> **What is needed**
Determine the number of lines of the records below that include "keeps". Respond with the number and no other text.

> **Data records**
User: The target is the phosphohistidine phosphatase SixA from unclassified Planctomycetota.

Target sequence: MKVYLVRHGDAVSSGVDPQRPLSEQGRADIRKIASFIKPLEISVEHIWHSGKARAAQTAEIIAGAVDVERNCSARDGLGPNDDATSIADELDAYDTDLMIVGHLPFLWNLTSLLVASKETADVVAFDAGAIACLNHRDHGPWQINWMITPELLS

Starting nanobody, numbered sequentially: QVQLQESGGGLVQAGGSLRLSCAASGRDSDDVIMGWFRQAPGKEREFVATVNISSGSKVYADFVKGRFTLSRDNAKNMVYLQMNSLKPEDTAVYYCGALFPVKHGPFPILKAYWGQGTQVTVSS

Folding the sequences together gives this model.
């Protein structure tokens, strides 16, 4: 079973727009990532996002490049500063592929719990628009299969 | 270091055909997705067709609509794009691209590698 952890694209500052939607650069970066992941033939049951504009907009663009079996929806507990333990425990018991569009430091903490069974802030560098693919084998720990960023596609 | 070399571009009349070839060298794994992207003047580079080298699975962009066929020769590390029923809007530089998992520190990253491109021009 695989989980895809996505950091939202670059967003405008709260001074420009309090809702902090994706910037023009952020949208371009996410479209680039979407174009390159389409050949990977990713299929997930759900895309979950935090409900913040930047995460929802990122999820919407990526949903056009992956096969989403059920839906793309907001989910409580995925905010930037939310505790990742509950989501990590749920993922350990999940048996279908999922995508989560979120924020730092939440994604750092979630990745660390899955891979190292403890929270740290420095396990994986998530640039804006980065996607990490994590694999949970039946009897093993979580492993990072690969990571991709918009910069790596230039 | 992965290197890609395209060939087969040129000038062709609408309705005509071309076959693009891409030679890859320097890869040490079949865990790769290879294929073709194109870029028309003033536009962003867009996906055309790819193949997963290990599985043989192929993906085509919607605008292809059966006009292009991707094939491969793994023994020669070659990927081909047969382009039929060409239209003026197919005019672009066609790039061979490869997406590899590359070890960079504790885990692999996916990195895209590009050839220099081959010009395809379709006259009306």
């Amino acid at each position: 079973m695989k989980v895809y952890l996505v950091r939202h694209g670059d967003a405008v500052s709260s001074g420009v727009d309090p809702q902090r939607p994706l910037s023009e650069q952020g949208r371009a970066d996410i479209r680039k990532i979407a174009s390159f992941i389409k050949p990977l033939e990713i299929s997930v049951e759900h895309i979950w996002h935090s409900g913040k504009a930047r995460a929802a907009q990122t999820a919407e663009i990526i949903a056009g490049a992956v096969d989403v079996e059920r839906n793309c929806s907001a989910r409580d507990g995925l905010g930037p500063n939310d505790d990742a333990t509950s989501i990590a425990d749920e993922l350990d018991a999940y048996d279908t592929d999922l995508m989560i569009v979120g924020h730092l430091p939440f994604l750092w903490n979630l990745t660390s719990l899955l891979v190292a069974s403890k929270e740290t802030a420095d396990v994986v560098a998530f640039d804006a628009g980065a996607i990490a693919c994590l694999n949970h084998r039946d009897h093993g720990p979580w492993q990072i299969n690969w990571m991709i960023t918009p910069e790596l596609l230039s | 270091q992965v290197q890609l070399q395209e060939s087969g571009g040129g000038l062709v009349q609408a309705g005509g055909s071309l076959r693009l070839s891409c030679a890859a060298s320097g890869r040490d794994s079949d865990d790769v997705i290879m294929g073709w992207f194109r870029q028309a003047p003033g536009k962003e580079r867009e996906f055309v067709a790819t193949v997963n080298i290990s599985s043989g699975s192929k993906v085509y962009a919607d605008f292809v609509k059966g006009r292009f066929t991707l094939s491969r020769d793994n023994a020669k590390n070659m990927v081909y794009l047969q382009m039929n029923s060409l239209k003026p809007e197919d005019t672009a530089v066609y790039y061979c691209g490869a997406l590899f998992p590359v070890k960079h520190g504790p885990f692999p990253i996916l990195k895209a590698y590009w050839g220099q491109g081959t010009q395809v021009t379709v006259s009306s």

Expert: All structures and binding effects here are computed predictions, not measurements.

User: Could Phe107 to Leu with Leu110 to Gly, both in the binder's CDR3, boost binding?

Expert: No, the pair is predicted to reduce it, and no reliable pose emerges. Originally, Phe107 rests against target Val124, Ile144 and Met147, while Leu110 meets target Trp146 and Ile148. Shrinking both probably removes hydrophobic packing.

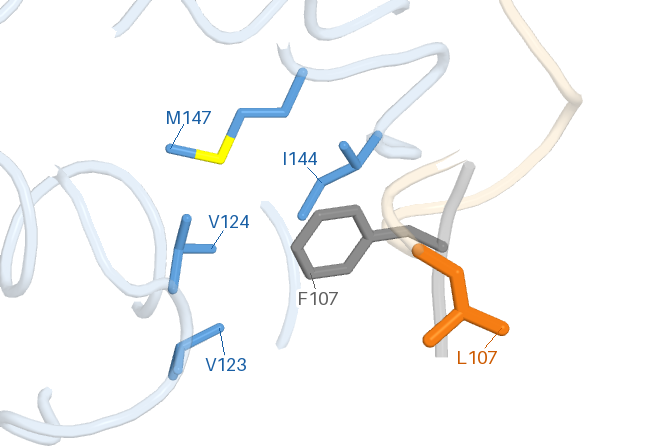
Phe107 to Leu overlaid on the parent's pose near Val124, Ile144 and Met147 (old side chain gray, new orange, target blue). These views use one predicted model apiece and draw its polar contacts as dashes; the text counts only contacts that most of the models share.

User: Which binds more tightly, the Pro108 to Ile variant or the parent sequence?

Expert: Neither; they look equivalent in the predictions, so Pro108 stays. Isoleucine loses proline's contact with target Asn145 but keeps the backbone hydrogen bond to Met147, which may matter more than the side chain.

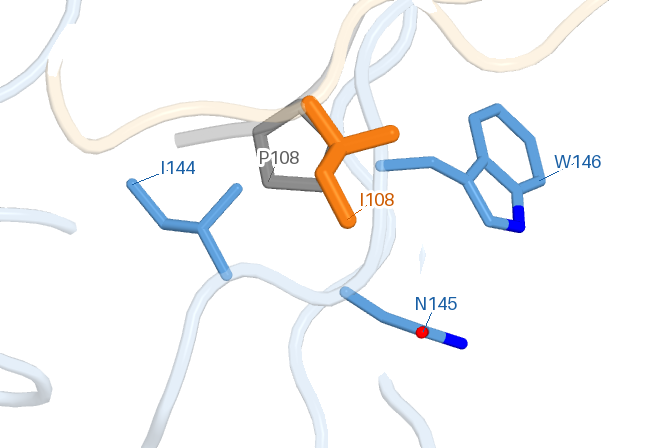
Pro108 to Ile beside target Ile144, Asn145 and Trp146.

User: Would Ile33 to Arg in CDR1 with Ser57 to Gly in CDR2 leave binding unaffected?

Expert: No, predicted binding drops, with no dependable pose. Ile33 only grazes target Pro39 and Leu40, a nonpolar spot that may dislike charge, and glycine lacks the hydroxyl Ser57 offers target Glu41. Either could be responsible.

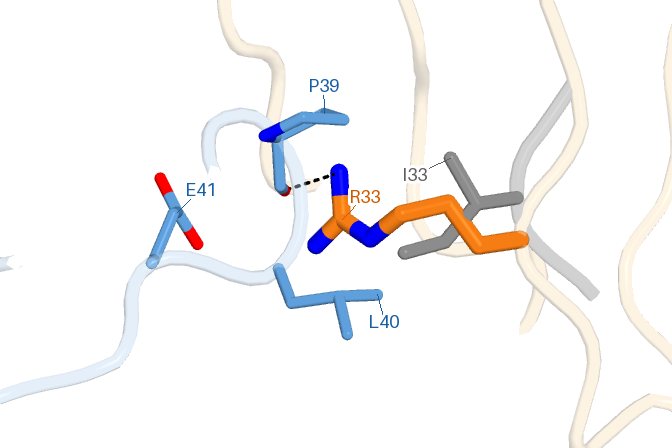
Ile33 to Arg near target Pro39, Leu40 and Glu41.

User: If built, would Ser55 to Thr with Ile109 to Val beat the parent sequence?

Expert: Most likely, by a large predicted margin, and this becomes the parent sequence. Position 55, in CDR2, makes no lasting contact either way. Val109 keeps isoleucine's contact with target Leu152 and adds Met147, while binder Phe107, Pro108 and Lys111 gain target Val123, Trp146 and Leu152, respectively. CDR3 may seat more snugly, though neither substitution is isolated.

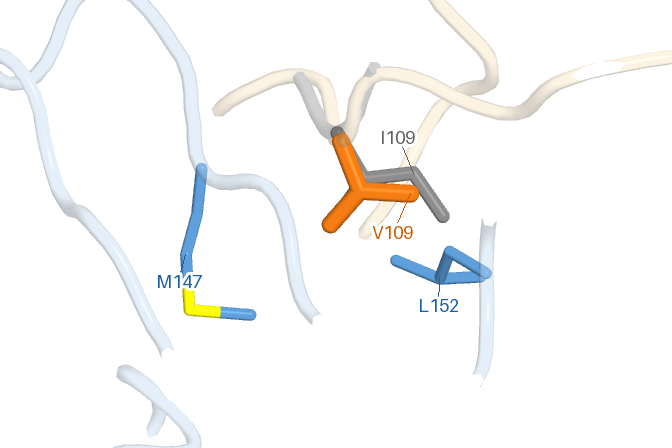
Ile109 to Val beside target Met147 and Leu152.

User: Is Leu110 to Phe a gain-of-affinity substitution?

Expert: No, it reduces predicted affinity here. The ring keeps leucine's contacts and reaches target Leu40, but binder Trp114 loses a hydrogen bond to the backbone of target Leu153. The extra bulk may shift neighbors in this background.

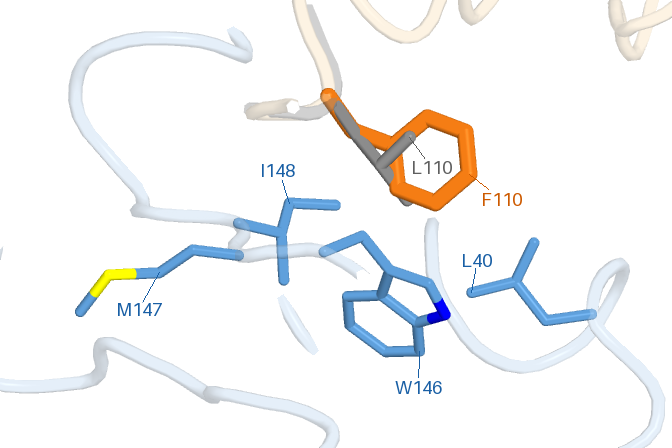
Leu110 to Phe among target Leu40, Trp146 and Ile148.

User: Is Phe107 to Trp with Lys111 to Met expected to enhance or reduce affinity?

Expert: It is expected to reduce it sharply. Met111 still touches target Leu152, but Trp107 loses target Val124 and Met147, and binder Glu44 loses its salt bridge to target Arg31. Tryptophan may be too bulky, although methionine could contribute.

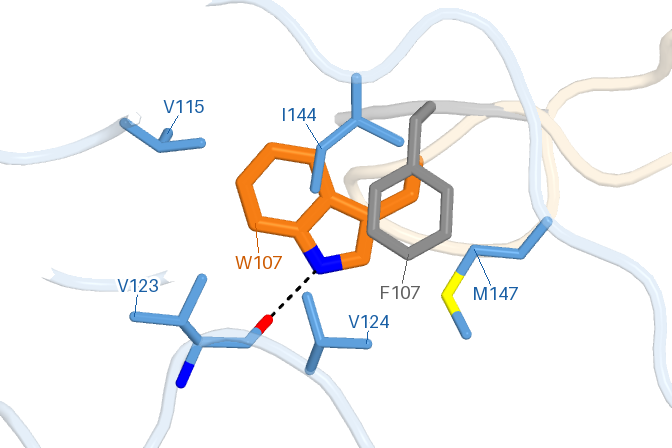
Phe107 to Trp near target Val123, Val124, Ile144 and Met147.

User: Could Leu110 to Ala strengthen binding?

> **Answer for the task**
3